20

4.2K 398 25
                                    

Fillio Danadyaksa. Nama itu benar-benar tertulis di sebuah makam yang sejak tadi aku pandangi. Sudah berjam-jam aku berada di area pemakaman ini dan aku tak berniat untuk pergi. Mataku terasa sembab. Mungkin kantong mataku sudah membengkak.

Dari matahari terik hingga tertutupi bangunan-bangunan, aku masih saja belum berniat untuk pergi. Rasa ngeri berada di antara banyaknya makam tak lagi terasa. Hanya ada kesedihan atas perginya seseorang yang aku cintai bertahun-tahun lalu, yang sedihnya baru aku ketahui hari ini.

Perasaanku semakin tidak nyaman. Dari segala hal, kepergian Kak Lio dari dunia ini adalah hal yang paling tidak aku harapkan. Namun, aku bisa apa? Semua hal sudah terjadi dan kepergian Kak Lio dari dunia ini adalah akhir dari kisahku dengannya.

Aku menatap langit dan menghela napas panjang. Hatiku hampa. Tak ada siapa-siapa di hidupku. Mama juga sudah meninggalkanku dari dunia ini karena sakit yang dideritanya. Papa sudah memiliki keluarga baru. Keluargaku yang lain juga memiliki hidup masing-masing.

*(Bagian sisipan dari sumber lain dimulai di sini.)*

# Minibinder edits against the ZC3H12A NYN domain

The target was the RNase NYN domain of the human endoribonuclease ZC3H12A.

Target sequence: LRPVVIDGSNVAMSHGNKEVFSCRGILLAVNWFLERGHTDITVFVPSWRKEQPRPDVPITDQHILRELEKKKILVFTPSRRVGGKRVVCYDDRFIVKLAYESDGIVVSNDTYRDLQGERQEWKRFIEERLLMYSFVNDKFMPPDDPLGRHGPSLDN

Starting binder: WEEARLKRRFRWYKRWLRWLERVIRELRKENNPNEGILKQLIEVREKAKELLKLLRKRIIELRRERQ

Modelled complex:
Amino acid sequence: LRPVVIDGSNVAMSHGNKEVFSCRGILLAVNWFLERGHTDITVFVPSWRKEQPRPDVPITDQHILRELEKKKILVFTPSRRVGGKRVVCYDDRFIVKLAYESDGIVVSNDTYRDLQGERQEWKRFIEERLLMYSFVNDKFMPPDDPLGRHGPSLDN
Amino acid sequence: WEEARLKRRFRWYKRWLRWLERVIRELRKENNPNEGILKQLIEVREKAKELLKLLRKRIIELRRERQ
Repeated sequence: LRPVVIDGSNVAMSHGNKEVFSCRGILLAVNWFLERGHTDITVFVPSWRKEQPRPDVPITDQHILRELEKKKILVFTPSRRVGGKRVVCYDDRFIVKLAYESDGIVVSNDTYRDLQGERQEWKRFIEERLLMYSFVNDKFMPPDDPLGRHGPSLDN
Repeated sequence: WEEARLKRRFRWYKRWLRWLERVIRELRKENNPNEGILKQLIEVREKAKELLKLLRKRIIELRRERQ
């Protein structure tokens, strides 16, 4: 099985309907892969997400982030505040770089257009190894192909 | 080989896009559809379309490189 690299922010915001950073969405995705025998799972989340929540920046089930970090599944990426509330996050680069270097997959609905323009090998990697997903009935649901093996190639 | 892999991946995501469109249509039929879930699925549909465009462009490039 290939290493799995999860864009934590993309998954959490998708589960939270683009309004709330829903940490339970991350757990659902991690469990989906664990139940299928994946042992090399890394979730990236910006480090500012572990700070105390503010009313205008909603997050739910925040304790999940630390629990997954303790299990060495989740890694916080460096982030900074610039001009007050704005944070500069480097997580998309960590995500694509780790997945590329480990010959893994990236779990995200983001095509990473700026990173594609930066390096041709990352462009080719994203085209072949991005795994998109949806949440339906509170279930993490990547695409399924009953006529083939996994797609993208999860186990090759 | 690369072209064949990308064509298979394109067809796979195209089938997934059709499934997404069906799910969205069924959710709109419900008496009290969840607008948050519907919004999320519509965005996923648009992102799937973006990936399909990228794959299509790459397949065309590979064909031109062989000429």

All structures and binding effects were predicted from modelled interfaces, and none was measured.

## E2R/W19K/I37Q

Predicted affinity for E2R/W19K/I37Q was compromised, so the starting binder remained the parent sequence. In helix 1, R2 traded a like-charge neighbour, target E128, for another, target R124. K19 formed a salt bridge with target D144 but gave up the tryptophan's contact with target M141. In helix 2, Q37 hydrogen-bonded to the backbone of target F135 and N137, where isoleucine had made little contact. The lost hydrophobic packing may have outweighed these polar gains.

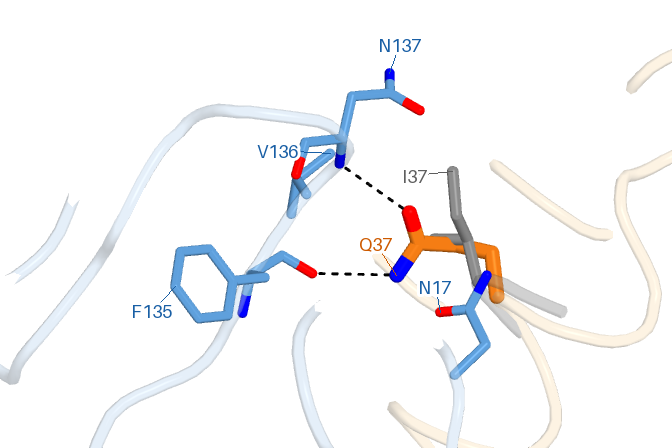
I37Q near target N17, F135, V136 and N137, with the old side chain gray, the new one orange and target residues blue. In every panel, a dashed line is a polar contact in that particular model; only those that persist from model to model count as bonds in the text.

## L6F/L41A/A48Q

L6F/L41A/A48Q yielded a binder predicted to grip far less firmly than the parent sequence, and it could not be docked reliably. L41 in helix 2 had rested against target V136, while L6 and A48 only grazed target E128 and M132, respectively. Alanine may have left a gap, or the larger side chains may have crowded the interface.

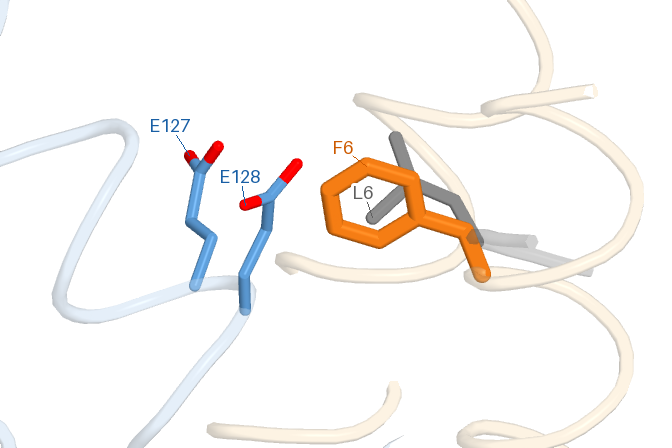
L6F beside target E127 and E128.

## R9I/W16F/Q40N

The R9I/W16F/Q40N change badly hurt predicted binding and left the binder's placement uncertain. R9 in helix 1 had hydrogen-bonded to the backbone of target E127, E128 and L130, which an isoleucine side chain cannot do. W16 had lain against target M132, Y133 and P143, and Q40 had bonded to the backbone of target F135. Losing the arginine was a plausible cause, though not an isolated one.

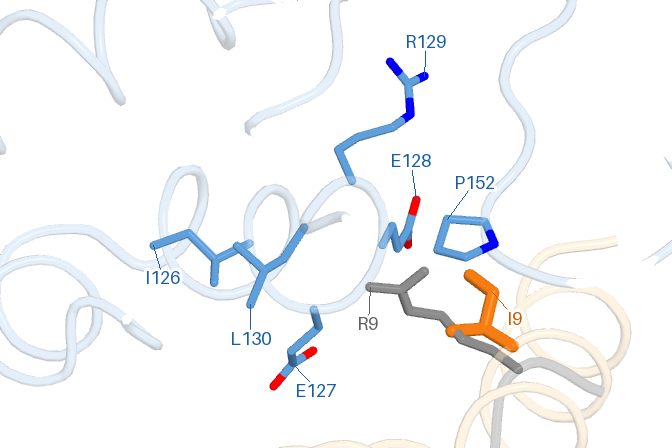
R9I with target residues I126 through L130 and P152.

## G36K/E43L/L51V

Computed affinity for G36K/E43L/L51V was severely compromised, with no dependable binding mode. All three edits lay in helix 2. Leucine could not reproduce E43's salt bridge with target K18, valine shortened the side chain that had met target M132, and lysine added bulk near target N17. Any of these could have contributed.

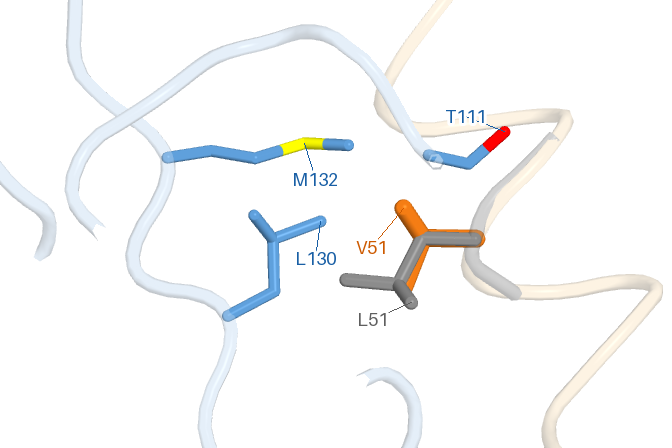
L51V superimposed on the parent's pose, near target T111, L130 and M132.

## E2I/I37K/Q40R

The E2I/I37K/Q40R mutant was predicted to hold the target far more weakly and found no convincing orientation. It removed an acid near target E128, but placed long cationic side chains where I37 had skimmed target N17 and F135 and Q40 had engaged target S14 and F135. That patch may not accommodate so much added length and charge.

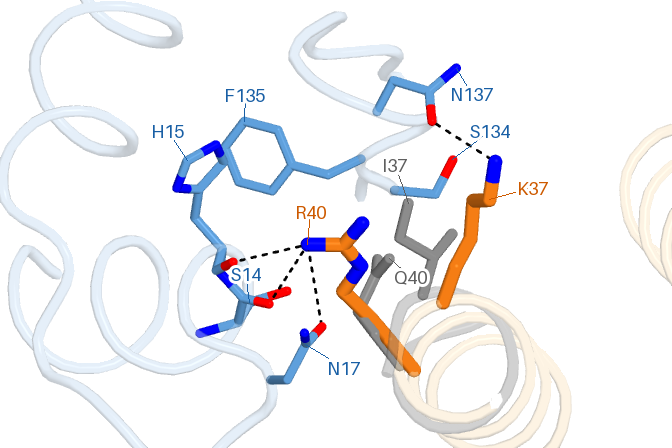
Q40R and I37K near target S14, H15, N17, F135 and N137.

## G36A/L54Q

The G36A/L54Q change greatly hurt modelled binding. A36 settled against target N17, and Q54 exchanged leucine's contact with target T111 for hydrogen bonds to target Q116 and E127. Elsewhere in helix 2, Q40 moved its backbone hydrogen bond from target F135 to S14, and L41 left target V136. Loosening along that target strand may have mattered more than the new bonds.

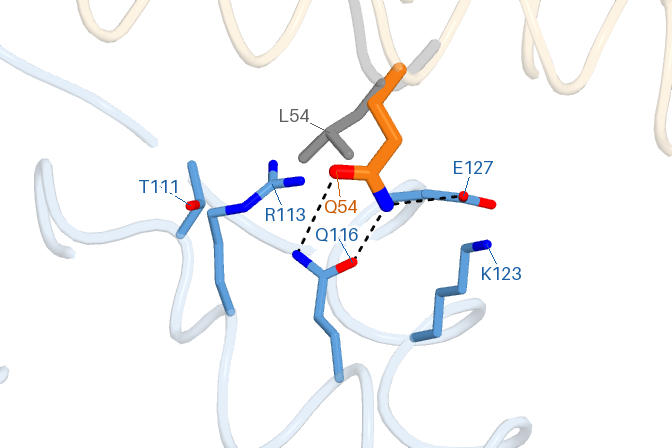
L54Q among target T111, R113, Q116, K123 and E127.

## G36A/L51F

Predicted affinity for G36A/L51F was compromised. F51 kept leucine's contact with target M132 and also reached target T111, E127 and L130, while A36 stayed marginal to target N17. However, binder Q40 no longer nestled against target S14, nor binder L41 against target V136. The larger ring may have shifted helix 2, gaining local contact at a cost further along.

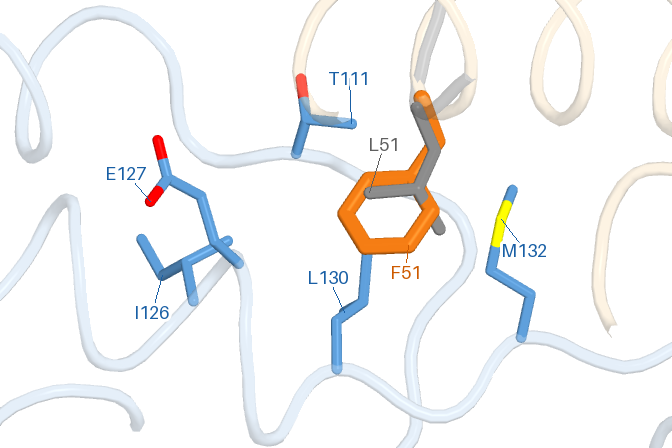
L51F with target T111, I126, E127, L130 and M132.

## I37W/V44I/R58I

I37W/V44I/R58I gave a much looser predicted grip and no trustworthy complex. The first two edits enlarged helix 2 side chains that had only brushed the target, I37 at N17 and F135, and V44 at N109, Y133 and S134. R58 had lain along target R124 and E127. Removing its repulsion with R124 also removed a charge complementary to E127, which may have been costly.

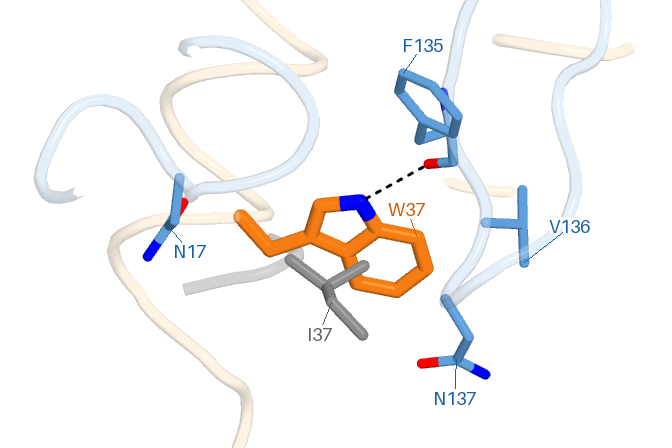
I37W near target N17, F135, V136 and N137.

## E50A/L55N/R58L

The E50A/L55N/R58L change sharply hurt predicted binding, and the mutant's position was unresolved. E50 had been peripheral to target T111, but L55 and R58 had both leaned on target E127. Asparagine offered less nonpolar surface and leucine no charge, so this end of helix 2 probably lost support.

Aku tak akan menikah. Aku sulit mempercayai laki-laki mana pun. Sudah terlalu sering aku mendengar rumah tangga yang hancur karena perselingkuhan. Lagipula, aku juga tak bisa membuka hatiku karena sampai detik ini, bahkan saat aku sudah tahu Kak Lio telah pergi dari dunia ini, aku belum bisa melepaskan Kak Lio dari hatiku.

Akan tetapi, sampai kapan aku akan seperti ini?

"Kenapa kamu harus pergi terlalu cepat?" tanyaku, memandang nama Kak Lio. "Sudah sore, Kak...." Aku tersenyum paksa. "Aku pulang dulu, ya?"

Karena perasaanku tidak enak sekarang. Aku yakin apa yang tertangkap di pandanganku bukanlah penjaga makam. Sebelumnya, aku berpikir bahwa makhluk itu adalah burung karena memiliki sayap. Namun, sosok itu terlalu besar untuk disebut burung.

Makhluk itu seperti manusia yang memiliki sayap hitam di punggungnya. Apakah aku sedang berhalusinasi? Ataukah aku sedang berada di batas antar dunia manusia dan gaib?

"Jangan pura-pura nggak lihat gue. Karena cuma lo manusia yang bisa lihat gue sekarang."

Makhluk itu bicara seperti manusia dan suaranya seperti laki-laki. Aku memejamkan mata sesaat. Aku gemetar. Ternyata aku masih takut pada hal-hal gaib.

Kepakan sayap itu bisa kudengar karena suara kepakannya cukup besar. Aku membeku ketika makhluk itu terbang dan berhenti di hadapanku. Mau tak mau, aku melihat makhluk itu dengan jelas. Dia seperti manusia yang memiliki sayap. Sepasang sayap hitamnya terus bergerak sehingga kedua kakinya tidak menapak di tanah. Dia juga bereskpresi seperti manusia. Kini, makhluk itu bersedekap sambil memandangku dengan wajahnya yang seperti manusia.

Aku bersyukur tidak melihat wajah hancur yang bisa saja membuatku pingsan. Hanya ada wajah laki-laki muda yang sepertinya berusia awal 20 tahun.

"Gue udah mantau lo dari tadi," katanya. "Dan lo terpilih untuk mendapatkan penawaran gue hari ini."

Dia bukan malaikat maut, kan?

"Apa...?" tanyaku pelan.

"Apa lo mau mengulang waktu dan kembali ke masa lalu?"

Aku terdiam mendengar pertanyaannya. Mengulang waktu. Itu adalah harapanku seandainya hal itu memang ada. Kuberanikan diriku untuk menatap makhluk itu. "Memangnya bisa?"

"Bisa," balasnya cepat. "Dengan mengulang waktu, lo harus membayar dengan umur lo."

"Umur?"

"Ya, umur." Makhluk itu terbang semakin tinggi dan aku semakin mendongak untuk menatapnya. "Bayaran untuk memutar waktu hidup lo adalah umur lo. Kalau lo mau mengulang waktu ke dua belas tahun lalu, berarti umur asli lo harus dipotong dengan dua belas tahun."